START DATA FOR THIS EXERCISE

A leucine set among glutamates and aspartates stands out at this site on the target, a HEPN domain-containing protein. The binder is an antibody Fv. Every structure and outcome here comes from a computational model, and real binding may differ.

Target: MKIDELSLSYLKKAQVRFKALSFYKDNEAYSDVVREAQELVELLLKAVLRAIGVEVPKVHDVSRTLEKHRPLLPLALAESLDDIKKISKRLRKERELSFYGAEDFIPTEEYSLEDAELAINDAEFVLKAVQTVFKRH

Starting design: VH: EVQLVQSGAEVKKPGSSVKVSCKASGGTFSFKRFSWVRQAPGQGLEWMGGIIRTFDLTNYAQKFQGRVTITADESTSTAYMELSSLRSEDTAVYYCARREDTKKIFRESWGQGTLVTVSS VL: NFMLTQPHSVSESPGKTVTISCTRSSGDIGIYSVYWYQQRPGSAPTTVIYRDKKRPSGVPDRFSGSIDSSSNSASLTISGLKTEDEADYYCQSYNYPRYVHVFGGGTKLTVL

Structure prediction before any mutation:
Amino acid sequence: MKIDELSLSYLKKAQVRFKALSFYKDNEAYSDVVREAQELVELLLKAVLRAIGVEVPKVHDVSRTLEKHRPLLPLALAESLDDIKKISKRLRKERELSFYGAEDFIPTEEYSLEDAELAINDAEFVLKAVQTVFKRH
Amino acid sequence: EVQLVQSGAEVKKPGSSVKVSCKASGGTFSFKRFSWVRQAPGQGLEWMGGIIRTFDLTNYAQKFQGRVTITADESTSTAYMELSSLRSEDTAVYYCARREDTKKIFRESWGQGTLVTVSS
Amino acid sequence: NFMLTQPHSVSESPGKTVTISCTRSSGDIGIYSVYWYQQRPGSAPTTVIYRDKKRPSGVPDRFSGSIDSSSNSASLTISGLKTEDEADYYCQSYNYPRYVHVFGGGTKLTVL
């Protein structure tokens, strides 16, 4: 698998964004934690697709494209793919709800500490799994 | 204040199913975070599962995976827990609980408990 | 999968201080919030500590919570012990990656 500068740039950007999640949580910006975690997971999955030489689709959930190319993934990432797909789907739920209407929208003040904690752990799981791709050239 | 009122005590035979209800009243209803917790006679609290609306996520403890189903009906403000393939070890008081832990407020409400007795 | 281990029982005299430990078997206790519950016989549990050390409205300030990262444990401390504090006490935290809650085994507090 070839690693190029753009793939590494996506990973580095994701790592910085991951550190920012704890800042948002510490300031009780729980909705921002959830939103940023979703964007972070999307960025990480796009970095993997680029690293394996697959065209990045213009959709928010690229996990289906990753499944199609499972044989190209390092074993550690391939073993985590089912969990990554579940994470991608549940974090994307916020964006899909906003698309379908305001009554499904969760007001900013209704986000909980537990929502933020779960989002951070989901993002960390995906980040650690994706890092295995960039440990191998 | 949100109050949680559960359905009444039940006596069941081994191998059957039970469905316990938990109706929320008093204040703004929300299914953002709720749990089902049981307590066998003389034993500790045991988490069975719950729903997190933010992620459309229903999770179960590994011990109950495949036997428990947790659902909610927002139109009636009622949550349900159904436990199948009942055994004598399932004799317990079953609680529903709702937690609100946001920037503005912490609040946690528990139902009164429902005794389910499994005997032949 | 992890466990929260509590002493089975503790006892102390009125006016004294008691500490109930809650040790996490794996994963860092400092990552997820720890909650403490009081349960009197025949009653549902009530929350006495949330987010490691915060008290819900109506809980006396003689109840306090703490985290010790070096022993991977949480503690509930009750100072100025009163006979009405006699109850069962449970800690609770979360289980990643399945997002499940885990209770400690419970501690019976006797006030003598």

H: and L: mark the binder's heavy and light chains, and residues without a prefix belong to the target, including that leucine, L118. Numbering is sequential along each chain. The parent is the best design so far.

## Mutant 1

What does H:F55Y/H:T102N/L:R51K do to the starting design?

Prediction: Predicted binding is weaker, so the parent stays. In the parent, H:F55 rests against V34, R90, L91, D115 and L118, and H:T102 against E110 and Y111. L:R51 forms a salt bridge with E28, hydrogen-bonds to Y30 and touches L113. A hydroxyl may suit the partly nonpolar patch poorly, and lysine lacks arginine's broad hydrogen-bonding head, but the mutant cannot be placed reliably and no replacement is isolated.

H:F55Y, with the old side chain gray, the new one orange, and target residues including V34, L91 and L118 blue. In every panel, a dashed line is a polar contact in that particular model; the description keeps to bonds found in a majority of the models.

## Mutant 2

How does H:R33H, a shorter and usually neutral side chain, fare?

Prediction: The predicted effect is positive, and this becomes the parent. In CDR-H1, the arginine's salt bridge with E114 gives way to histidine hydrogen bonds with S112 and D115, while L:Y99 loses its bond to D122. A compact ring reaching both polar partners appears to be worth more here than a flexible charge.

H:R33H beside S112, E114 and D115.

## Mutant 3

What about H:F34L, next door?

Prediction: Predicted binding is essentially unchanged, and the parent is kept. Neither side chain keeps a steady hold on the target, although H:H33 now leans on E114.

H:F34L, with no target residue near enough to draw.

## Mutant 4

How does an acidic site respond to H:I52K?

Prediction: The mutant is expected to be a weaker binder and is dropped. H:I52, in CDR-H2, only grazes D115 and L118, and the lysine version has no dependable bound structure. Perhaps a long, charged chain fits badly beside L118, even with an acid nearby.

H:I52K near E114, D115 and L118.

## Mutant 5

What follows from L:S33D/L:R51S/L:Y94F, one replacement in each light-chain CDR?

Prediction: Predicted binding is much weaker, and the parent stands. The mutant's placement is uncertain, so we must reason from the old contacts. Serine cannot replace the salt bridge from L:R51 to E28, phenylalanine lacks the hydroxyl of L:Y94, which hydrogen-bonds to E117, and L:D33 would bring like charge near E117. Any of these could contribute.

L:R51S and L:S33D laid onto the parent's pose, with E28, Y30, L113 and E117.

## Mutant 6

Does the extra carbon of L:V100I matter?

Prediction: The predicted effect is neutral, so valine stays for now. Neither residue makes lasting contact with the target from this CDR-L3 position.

END DATA FOR THIS EXERCISE

- [PROBLEM REQUIREMENTS] Among the records above, only the lines between the line holding "## Mutant 1" and the line holding "What does H:F55Y/H:T102N/L:R51K", inclusive, are to be output, exactly as written.

- [RESPONSE AREA]
## Mutant 1

What does H:F55Y/H:T102N/L:R51K do to the starting design?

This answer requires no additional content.